I believe it is important that we know what we want. When we take the time to define a true leader, we give a reflection of the standard we want for our nation. This ought to be a standard we want for ourselves.
Therefore, vote we must on May 9. We can each use our voice by voting for the leader whom we believe can fit the role of president.
On my end, I am looking for a president who lives by principle and who can stand unashamed before the Lord and the Filipino people when it comes to decision and action; a president who can also stand before other nations to represent the Philippines; a president who is not afraid to pursue righteousness in the midst of a corrupt system; a president willing to make tough decisions to benefit the Filipino people—even if these decisions are unpopular; and a president who knows what it means to work hard to make the Philippines the best it can ever be.
There is a destiny that the nation has in the sight of God. I’d love to see a president who will seek God and want to see the Philippines reach its highest potential.
Another Way to Use Our Voice
One day, while contemplating on the second trimestral theme of “My Voice” for One Voice Magazine, I felt God impress on me that there was another way to use “my voice” for the good of the nation and nations. This is beyond voting. This is when we use our voice before the throne room and engage with God, interceding for the destiny of the nations.
Prayer may take an exercise of patience and diligence for some, but if we truly want to see change in the nation and shift our destiny as a people, we can stand in the gap and undergird the purposes that God wants to birth in the land. We can do this for the Philippines, and we can do this for the other nations of the world.
God loves the nations of the world. If He didn’t, then the Bible would not emphasize, “For God so loved the world…” in John 3:16. And whatever God is passionate about—whatever He loves—we should be passionate about. It may not come naturally to our lazy selves to spend time on our knees and pray for the nations, but we can choose to partner with God and ask Him for grace to learn His ways and to join Him in His passions and love for the nations.

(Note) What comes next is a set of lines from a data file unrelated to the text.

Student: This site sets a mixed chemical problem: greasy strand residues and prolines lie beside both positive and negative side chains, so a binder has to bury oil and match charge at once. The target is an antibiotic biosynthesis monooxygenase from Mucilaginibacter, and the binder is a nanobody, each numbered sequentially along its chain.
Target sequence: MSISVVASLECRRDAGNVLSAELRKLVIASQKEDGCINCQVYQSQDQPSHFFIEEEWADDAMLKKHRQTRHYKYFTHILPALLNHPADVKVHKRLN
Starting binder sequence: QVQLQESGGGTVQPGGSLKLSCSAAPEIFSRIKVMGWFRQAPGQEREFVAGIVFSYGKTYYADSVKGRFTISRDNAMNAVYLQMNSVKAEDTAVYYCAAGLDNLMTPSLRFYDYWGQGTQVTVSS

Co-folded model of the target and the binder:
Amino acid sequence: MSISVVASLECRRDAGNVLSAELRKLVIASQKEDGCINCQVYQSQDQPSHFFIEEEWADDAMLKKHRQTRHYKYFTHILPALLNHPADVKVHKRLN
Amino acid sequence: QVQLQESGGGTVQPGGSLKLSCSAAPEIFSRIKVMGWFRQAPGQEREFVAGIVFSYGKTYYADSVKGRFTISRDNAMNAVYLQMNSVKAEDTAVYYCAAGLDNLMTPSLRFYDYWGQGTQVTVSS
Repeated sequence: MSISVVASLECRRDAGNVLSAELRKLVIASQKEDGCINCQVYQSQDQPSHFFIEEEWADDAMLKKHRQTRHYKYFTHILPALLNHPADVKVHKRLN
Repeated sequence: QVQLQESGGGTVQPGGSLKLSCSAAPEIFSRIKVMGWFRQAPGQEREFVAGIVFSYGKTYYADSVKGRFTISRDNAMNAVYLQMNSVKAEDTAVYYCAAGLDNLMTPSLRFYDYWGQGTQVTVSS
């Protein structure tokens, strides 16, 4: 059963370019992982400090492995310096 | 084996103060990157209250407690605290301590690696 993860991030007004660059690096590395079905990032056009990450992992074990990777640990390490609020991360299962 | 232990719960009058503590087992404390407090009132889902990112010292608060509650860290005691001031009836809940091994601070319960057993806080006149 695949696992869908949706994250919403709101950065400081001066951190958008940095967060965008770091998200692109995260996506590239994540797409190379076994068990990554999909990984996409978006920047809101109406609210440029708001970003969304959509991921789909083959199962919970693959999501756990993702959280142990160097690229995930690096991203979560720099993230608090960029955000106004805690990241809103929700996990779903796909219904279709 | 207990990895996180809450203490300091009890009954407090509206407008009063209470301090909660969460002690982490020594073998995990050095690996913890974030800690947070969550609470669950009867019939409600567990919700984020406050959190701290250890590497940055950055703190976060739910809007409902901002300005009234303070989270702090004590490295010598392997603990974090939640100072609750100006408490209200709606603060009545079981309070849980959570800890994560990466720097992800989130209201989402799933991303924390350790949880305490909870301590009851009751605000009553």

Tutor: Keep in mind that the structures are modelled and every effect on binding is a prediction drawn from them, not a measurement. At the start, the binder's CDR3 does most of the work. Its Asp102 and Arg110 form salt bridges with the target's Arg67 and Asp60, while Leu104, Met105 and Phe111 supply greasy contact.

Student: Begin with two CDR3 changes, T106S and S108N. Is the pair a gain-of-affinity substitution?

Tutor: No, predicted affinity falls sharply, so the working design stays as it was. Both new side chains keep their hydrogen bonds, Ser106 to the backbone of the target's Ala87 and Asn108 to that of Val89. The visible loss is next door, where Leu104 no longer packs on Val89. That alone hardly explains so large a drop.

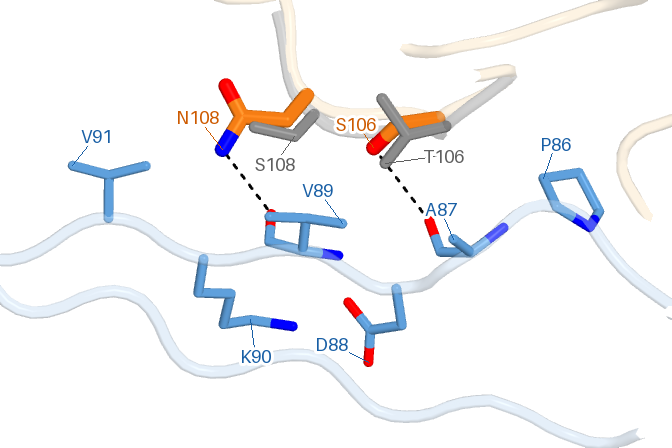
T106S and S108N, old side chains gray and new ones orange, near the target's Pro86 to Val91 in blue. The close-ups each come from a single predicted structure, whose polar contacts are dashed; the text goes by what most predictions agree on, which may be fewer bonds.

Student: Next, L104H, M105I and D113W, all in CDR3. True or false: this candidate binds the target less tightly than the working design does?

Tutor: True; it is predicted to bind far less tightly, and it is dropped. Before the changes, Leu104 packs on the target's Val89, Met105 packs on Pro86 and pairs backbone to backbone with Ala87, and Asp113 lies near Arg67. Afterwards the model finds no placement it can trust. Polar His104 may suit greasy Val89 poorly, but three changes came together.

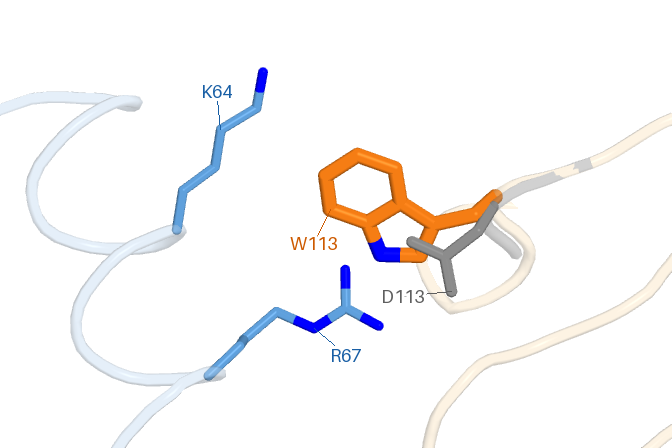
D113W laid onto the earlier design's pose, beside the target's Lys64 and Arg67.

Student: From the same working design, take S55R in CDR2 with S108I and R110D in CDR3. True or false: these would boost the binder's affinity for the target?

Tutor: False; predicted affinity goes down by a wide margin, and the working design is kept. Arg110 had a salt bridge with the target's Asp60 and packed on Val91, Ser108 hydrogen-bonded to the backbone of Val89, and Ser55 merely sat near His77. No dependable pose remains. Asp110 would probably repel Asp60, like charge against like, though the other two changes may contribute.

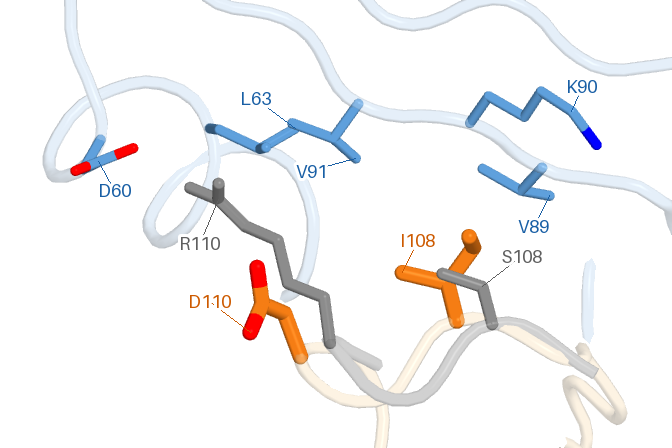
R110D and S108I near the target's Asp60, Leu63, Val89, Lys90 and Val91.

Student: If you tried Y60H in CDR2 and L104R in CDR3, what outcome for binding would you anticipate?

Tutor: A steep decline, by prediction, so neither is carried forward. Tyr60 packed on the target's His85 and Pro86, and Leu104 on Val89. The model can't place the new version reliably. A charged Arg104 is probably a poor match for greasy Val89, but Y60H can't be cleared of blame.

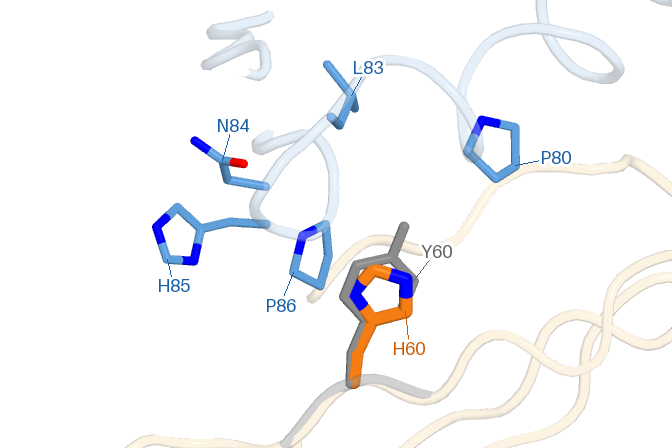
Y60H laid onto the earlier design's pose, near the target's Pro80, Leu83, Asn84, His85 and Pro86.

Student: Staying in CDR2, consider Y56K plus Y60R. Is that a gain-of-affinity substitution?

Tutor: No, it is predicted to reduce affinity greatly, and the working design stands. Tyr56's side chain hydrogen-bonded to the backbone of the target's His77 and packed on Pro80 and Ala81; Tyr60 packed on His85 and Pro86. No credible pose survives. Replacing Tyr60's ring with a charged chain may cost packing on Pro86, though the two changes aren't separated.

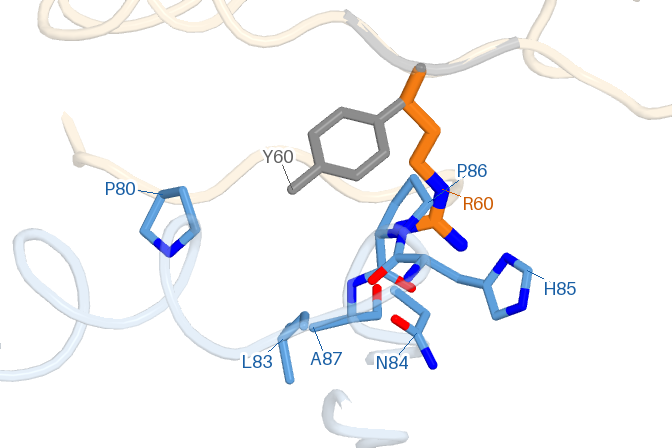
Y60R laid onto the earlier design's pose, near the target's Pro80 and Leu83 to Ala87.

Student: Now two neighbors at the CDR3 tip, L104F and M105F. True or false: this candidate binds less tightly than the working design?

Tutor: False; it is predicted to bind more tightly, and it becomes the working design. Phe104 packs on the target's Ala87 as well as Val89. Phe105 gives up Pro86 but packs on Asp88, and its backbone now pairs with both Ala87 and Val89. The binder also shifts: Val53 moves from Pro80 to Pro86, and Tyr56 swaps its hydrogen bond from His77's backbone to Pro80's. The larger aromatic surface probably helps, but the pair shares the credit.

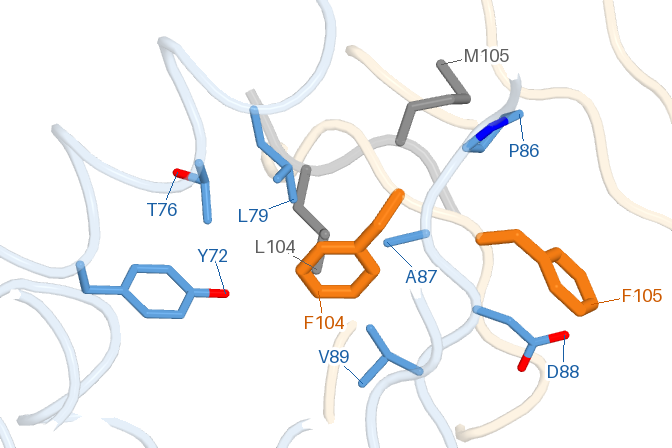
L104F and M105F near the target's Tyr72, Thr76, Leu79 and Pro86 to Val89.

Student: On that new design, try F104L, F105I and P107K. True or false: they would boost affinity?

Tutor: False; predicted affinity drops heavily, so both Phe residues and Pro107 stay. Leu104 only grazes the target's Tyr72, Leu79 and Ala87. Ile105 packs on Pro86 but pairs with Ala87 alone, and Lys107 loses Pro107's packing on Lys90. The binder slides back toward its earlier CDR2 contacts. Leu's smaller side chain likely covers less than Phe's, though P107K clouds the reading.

In addition to this, we can lift up to the Lord whoever becomes president of the Philippines. We can pray that God’s purposes and wisdom flow through this person. Whenever we pray for our leaders, the whole land will be affected.
“Show me a righteous ruler and I will show you a happy people. Show me a wicked ruler and I will show you a miserable people.” Proverbs 29:2 GNT
Let’s make our voice matter in this very crucial season of our nation. The destiny of the Philippines matters so much to God, it should matter to us!
One with you in this journey of life,
Janina Marie Rivera
Janina Marie Rivera is the author of the book, A Night Bird Sings of Blindness and Fear and has co-authored the devotional, Dawns, published by OMF Literature. She is a contributing poet in the books Joyful Light and Whitmanthology: on Loss and Grief by Various Authors. She is the Editor-in-Chief of One Voice Magazine.